Plaintiff alleges that she was retaliated against for filing a complaint with the EEOC, a protected activity. Stockbridge identifies her termination as the adverse employment action constituting retaliation. Plaintiff alleges that her termination was connected to her filing of an EEOC complaint, but no evidence confirms or supports this conclusion.

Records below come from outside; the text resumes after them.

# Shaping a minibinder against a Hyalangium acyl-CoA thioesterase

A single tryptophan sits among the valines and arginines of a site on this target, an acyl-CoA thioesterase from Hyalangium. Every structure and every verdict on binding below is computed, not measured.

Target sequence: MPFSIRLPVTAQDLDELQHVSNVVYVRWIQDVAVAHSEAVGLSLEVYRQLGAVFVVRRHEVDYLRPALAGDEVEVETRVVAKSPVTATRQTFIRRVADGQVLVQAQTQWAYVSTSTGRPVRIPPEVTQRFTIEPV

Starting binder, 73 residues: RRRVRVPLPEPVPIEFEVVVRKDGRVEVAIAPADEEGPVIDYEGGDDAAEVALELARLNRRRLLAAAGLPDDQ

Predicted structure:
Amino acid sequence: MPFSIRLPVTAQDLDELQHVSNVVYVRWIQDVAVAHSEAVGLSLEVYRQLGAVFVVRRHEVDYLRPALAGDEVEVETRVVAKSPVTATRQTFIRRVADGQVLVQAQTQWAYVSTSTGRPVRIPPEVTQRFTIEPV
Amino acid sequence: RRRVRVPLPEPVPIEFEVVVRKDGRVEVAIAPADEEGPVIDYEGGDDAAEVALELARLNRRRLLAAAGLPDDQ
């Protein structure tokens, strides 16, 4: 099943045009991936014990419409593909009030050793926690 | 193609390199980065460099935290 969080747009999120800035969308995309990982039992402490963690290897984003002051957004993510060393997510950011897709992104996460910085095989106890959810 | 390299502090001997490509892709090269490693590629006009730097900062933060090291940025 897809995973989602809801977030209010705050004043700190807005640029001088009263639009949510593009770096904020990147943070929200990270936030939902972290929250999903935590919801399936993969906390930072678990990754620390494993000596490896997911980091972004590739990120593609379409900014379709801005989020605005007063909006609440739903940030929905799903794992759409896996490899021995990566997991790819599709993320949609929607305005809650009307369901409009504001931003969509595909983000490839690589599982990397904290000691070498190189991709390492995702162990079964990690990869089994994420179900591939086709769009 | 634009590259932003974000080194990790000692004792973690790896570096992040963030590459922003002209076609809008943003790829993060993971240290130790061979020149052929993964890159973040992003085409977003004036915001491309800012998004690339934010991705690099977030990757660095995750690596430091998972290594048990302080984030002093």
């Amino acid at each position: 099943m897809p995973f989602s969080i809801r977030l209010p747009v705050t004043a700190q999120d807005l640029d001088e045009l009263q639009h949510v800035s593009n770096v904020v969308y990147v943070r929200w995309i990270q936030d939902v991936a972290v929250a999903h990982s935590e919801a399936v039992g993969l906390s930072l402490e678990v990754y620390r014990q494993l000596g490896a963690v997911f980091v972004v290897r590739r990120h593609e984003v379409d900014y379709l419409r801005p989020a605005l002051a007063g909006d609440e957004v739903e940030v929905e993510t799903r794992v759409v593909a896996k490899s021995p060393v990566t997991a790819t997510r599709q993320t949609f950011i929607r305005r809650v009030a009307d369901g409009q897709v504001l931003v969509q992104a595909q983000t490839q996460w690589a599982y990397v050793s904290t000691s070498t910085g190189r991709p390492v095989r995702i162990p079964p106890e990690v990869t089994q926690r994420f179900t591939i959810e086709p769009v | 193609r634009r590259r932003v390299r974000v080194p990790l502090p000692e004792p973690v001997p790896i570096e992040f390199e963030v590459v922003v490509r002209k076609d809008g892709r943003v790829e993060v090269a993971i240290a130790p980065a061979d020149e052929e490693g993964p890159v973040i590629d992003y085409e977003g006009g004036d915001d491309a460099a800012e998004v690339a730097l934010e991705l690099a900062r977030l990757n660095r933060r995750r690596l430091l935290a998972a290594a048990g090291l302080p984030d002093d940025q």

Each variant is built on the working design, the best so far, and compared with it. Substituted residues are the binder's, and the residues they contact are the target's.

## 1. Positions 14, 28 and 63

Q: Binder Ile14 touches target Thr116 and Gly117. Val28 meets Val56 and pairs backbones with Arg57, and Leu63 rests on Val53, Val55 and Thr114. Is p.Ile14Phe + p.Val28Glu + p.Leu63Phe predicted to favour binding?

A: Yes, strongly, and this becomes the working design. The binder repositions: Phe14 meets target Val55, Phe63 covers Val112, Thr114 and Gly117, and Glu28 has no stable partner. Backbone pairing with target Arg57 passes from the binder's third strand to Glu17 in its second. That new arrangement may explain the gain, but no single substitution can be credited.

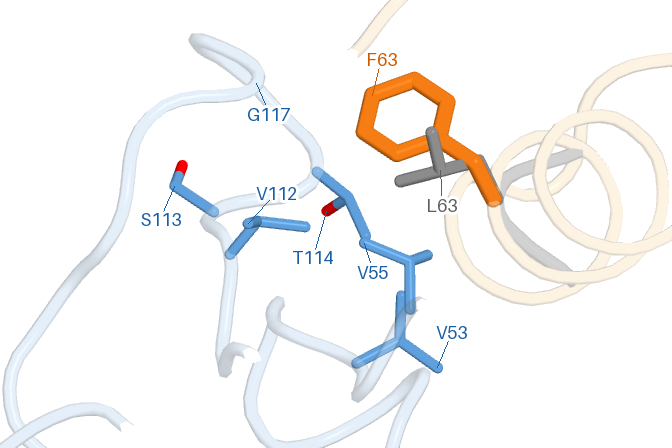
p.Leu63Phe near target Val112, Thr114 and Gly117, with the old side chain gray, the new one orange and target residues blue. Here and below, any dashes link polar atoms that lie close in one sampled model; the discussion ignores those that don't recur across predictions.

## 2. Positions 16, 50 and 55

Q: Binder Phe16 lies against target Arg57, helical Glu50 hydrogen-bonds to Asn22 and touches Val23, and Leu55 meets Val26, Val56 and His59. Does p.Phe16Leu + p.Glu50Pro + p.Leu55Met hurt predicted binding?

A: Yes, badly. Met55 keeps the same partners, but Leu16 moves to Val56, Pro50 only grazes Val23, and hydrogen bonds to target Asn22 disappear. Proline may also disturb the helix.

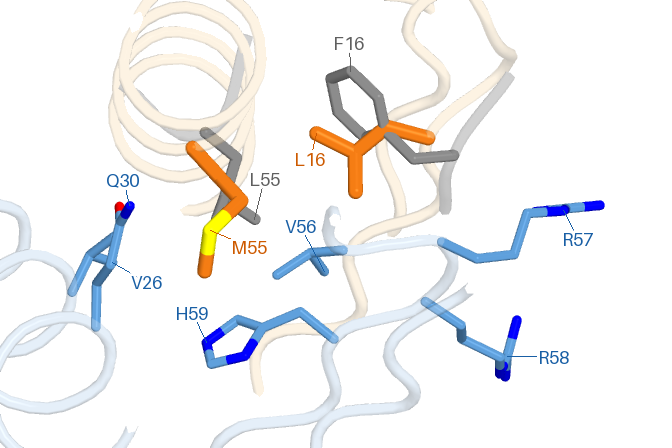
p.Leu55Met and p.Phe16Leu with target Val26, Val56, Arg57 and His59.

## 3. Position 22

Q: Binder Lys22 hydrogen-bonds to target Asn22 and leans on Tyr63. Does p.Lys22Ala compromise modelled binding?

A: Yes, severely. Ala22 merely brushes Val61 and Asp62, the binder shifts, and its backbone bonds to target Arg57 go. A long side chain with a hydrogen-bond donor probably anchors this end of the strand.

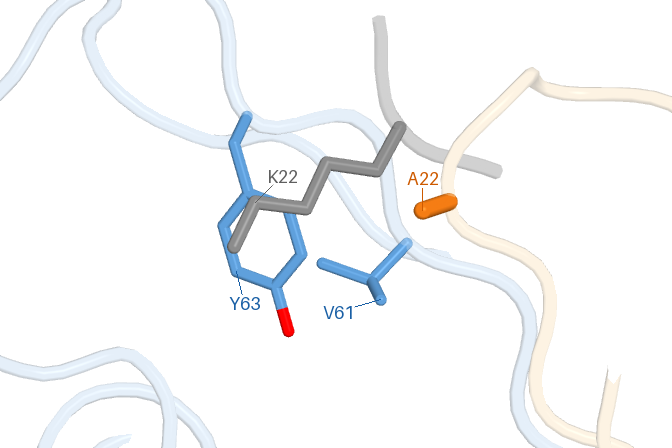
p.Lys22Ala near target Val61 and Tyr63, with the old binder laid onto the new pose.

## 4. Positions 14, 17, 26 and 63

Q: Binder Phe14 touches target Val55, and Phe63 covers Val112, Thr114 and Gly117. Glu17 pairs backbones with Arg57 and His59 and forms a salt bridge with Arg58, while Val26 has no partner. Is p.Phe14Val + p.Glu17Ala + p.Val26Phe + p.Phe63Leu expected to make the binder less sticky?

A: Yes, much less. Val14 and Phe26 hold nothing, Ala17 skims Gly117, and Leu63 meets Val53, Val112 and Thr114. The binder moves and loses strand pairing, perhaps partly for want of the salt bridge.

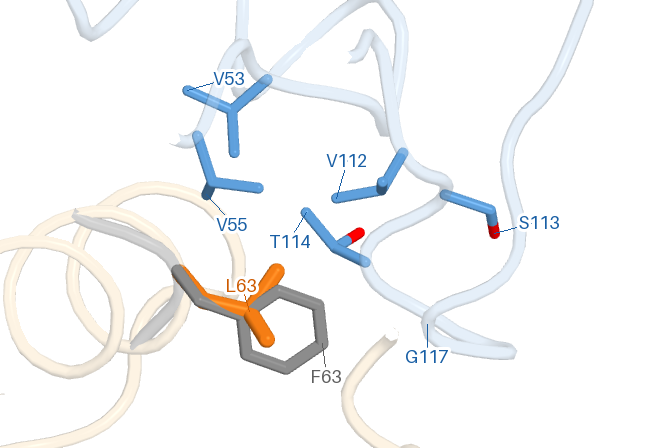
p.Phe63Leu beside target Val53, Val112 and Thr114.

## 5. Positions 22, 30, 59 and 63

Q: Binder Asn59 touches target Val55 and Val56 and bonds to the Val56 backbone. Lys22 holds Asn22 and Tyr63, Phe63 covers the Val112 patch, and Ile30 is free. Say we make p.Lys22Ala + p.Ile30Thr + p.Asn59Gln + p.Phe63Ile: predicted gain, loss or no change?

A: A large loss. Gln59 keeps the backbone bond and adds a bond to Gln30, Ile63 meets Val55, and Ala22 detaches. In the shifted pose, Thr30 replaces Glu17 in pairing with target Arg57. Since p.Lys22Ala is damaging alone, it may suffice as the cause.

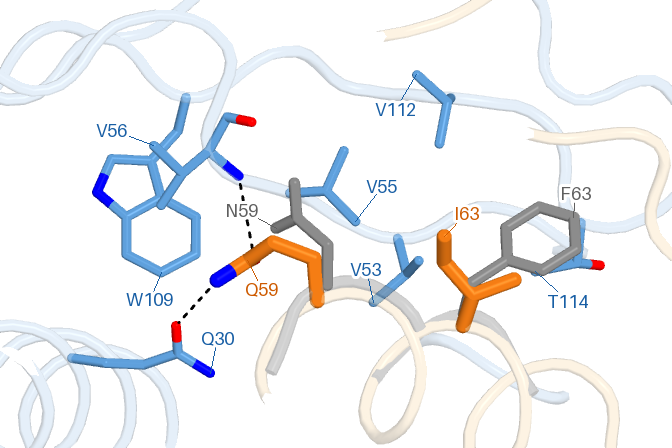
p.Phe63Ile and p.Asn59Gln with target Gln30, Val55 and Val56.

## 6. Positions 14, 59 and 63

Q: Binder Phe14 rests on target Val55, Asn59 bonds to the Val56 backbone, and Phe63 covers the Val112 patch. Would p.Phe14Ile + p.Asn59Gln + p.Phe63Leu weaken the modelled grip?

Assuming that Plaintiff has proven a prima facie case for retaliation under Title VII, FCG has established a legitimate, nondiscriminatory reason for the adverse employment action: Plaintiff failed to meet FCG's job performance requirements. Given FCG's plain establishment of an alternative, legitimate, nondiscriminatory reason for terminating Plaintiff's employment, Plaintiff must establish that her termination would not have occurred "but for" her filing of an EEOC complaint. Plaintiff has failed to offer evidence or factual allegations to support such a conclusion. Therefore, Defendant is entitled to summary judgment on Plaintiff's retaliation claim.
D. Intentional Infliction of Emotional Distress Claim
Plaintiff's Original Complaint puts forth a claim against Defendant for intentional infliction of emotional distress. The claim fails as a matter of law. To prove a claim of intentional infliction of emotional distress in Texas, Stockbridge must prove: (1) that Defendant acted intentionally and recklessly; (2) that Defendant's conduct was extreme and outrageous; (3) that the conduct caused Stockbridge emotional distress; and (4) that the emotional distress was severe. See Toles v. Toles, 113 S.W.3d 899, 920 (Tex.App.-Dallas 2003).
First, in Texas, the tort of intentional infliction of emotional distress requires that severe emotional distress be the intended consequence or primary risk of the tortfeasor's conduct. See Standard Fruit Vegetable Co. v. Johnson, 985 S.W.2d 62, 67 (Tex. 1998). No such factual allegation supports this claim. Second, to qualify as extreme and outrageous, the conduct must have gone beyond all possible bounds of decency and be regarded as atrocious and utterly intolerable in a civilized community. GTE Southwest, Inc. v. Bruce, 998 S.W.2d 605, 611 (Tex. 1999). This Court finds the conduct alleged to meet the threshold of "extreme and outrageous." Conduct such as Lockliear's is intolerable. Third, Plaintiff's deposition testimony indicates that she suffered from emotional distress at least in part due to Lockliear's conduct. As a result, there is little evidence to indicate that Plaintiff's emotional distress was caused by the alleged incidents of sexual harassment at FCG. Fourth, Plaintiff has failed to demonstrate that her emotional distress was severe. "The law intervenes only where the distress inflicted is so severe that no reasonable [person] could be expected to endure it." Gonzales v. Willis, 995 S.W.2d 729, 736 (Tex.App.-San Antonio 1999). Because no genuine issues of material fact remain, and Defendant's Motion for Summary Judgment is granted as to this claim.
Stockbridge's testimony consistently indicates that her "emotional distress" also was due to other life matters. Specifically, her difficulties in sleeping were also due to "financial issues" and "overall worry." Her crying bouts were due to the incidents at FCG and "other personal things" including her father's health issues.
III. CONCLUSION
After considering all of the summary judgment evidence, it is apparent that there are no disputed issues of material fact. Defendant's Motion for Summary Judgment is GRANTED as to all claim.